Niestety. Pandemia COVID 19 bezlitośnie ukazała kruchość i wrażliwość osób starszych, niedobory systemu wsparcia, usług opiekuńczych, opieki
długoterminowej, a także zagrożenie tej grupy społecznej izolacją, wykluczeniem i różnymi formami dyskryminacji. Wszyscy odczuliśmy negatywne skutki ograniczeń kontaktów społecznych, Jednak dla osób starszych jest to szczególnie trudne. Działające w wielu krajach Uniwersytety Trzeciego Weku, Kluby Seniora musiały ograniczyć swoją działalność. Konieczne jest poszukiwanie innych sposobów docierania do seniorów. Warto wykorzystać nowe technologie. Trzeba to uzupełnić w wyposażenie seniorów nie tylko w odpowiednie urządzenia ale też motywację do korzystania z nich i zdobywania nowych umiejętności. Jednakże nie wszyscy sięgną po te nowoczesne możliwości. Dlatego nie wolno nam zaniedbywać bardziej tradycyjnych środków przekazu. Na
szczęście istnieją takie wydawnictwa jak ”Radość Życia”! Marzy mi się, aby również stacje telewizyjne, także te lokalne oraz stacje radiowe zaczęły naprawdę wspierać seniorów, na przykład transmitując wykłady
Uniwersytetów Trzeciego Wieku, prowadząc programy z gimnastyką i poradami kulinarnymi dla seniorów, promując przykłady aktywności i twórczości osób starszych, a nawet emitując stare, a wciąż znakomite, filmy, spektakle, teatralne, słuchowiska i i seriale.

A jakie są Pana osobiste do świadczenia kontaktów z innymi generacjami?

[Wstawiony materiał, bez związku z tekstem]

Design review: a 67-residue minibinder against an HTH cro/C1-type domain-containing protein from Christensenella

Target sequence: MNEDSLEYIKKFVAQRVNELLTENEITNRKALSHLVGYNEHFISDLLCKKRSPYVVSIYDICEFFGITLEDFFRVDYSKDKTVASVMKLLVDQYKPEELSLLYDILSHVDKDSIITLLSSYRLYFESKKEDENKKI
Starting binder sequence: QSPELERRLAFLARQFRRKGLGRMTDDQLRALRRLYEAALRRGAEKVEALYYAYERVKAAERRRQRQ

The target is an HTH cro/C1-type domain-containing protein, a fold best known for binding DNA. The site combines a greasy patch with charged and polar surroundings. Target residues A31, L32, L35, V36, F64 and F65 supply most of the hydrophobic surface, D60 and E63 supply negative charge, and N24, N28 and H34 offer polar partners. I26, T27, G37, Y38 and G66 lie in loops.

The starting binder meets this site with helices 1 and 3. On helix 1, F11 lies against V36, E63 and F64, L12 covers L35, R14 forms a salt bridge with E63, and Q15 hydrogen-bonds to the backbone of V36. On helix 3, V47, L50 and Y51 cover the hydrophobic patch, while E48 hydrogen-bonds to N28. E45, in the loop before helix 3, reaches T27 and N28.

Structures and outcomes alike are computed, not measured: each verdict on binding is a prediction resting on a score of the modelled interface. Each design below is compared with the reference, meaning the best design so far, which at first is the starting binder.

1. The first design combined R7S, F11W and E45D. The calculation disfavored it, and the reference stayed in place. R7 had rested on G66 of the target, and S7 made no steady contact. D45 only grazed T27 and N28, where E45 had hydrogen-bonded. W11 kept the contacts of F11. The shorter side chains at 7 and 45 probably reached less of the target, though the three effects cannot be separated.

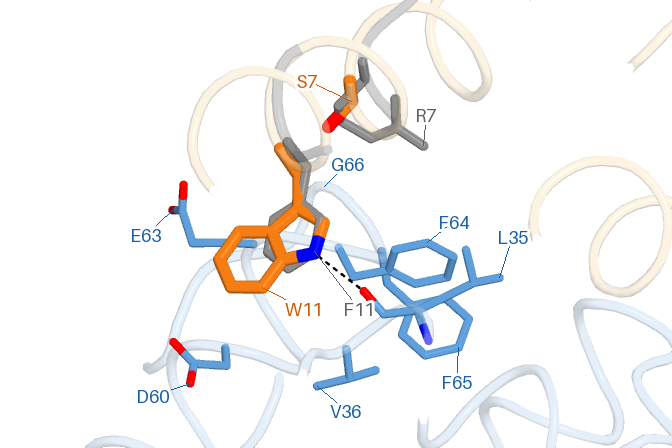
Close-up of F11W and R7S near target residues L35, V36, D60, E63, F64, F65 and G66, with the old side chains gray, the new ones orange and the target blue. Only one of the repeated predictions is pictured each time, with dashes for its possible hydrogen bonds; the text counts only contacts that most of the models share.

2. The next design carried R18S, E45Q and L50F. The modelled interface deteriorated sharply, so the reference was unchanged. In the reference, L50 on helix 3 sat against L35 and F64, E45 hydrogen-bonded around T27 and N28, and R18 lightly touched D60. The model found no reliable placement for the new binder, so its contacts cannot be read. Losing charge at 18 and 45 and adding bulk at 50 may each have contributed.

Od urodzenia żyję w domu wielopokoleniowym. Na różnych etapach życia nasze relacje się zmieniały, ale zawsze mieliśmy sobie coś nawzajem do zaoferowania i odczuwaliśmy wzajemne wsparcie. Dziś od mojego Taty Feliksa uczę się spokoju i dystansu do napięć dnia codziennego. Uwielbiam nasze wspólne śniadania, to taka godzinka naprawdę celebrowana, twarożek, jajecznica, pyszna herbatka i niespieszna rozmowa. Z kolei podczas lockdownu, kiedy musiałem nauczyć się pracować z domu, mój
najmłodszy syn Maciek był dla mnie nieocenionym wsparciem technicznym. Reprezentujemy trzy pokolenia, każdy z nas ma inne mocne i słabe strony, inne doświadczenia, inną wiedzę i umiejętności. I właśnie dlatego możemy sobie nawzajem pomagać, nawzajem się wzbogacać , czerpiąc z tego wiele radości.